Ritterling, Emil
Ritterling, Emil
Museum director, historian
born: 20.12.1861 in Leipzig
died: 07.02.1928 in Wiesbaden
After completing his studies in classical philology and history in Bonn and Leipzig, Ritterling initially worked as an assistant, then from 1888-91 as an assistant at the Royal Library in Berlin.
After a stay in a sanatorium, he settled in Wiesbaden as a private scholar, where Carl August von Cohausen, the then director of the Museum of Nassau Antiquities, was soon able to interest him in the intensive Limes research being carried out at the time and entrusted him with the investigation of the forts at Nieberbieber and Wiesbaden. In 1893/94, Ritterling worked as secretary for the Verein für Nassauische Altertumskunde und Geschichtsforschung, and in 1898, at the request of the association, he reluctantly took over the management of the museum, in which three previously independent collections had been brought together since 1900. Appointed director of the Roman-Germanic Commission in Frankfurt am Main, he resigned from his post on November 1, 1911 just three years later, but continued to manage the museum on an interim basis in place of Friedrich Koepp, who had been called up in the meantime. At the same time, he oversaw the reorganization of the display collection.

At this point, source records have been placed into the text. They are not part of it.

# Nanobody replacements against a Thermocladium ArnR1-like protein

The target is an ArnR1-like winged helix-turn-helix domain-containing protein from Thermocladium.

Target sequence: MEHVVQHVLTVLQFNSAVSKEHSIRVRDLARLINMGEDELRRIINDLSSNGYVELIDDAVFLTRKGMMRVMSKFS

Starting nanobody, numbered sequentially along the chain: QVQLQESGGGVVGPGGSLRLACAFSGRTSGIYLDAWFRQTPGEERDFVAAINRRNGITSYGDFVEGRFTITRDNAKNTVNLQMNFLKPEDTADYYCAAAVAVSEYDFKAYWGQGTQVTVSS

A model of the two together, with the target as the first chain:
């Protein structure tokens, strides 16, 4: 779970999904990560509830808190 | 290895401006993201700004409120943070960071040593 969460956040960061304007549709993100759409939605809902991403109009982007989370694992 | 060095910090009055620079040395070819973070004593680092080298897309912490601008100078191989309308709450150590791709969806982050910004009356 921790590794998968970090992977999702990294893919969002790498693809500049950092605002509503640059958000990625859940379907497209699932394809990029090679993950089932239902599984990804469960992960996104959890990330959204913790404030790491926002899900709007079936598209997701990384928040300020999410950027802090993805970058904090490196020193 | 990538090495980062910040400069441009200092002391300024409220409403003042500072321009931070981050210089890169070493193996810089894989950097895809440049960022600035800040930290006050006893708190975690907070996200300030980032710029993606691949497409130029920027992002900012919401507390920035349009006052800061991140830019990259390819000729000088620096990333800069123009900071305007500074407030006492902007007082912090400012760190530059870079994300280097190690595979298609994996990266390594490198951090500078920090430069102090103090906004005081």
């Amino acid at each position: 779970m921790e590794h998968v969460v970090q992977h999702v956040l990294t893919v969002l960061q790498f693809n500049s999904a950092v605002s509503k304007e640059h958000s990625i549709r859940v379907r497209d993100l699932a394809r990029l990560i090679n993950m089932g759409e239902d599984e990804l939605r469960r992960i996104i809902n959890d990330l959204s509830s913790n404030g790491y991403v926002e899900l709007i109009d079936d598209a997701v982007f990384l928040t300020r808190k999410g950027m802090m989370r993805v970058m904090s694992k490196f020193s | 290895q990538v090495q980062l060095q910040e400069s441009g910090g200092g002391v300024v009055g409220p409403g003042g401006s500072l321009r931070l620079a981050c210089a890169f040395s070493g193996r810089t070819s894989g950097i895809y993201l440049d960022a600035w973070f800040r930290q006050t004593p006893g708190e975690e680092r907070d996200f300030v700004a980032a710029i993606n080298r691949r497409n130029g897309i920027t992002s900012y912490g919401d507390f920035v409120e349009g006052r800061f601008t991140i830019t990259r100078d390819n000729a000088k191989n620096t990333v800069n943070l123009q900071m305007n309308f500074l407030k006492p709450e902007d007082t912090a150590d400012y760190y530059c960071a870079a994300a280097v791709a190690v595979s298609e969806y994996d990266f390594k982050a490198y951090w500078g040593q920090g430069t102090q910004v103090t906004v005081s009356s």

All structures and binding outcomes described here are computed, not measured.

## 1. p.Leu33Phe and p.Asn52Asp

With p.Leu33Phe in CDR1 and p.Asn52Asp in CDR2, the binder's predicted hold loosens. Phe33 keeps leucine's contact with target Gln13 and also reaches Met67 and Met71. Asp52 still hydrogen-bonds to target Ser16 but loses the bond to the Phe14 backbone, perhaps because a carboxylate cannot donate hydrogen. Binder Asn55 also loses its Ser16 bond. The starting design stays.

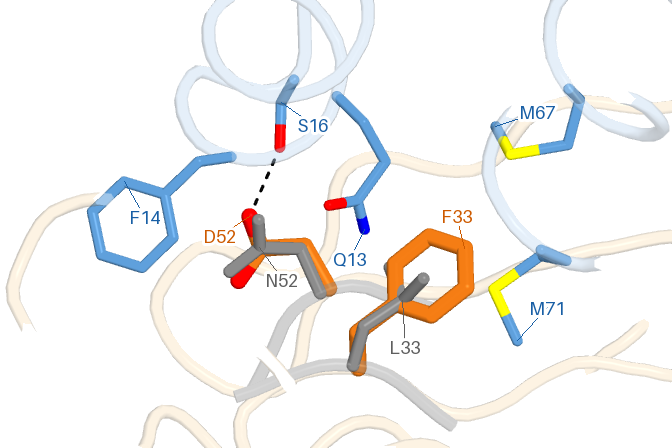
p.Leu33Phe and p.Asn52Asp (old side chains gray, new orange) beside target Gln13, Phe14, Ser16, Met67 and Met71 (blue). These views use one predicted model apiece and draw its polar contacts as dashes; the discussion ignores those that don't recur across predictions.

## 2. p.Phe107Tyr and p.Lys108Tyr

His doctorate (1885) on the subject of "De Legione Romanorum X Gemina" shows Ritterling's great interest in epigraphy. From 1895 onwards, he investigated the Wiesbaden forts on the Heidenberg, where he was able to prove the existence of three previously unknown early earth deposits. He also observed the construction work at the breakthrough from Schwalbacher Straße to Mauritiusplatz. The excavations of the thermal baths on the Adlerterrain in Wiesbaden in 1902 and the Hofheim earth fort in 1913 are also among Ritterling's achievements. His great esteem among colleagues was reflected in numerous honorary memberships, such as the Society of Antiquaries of Scotland in 1908.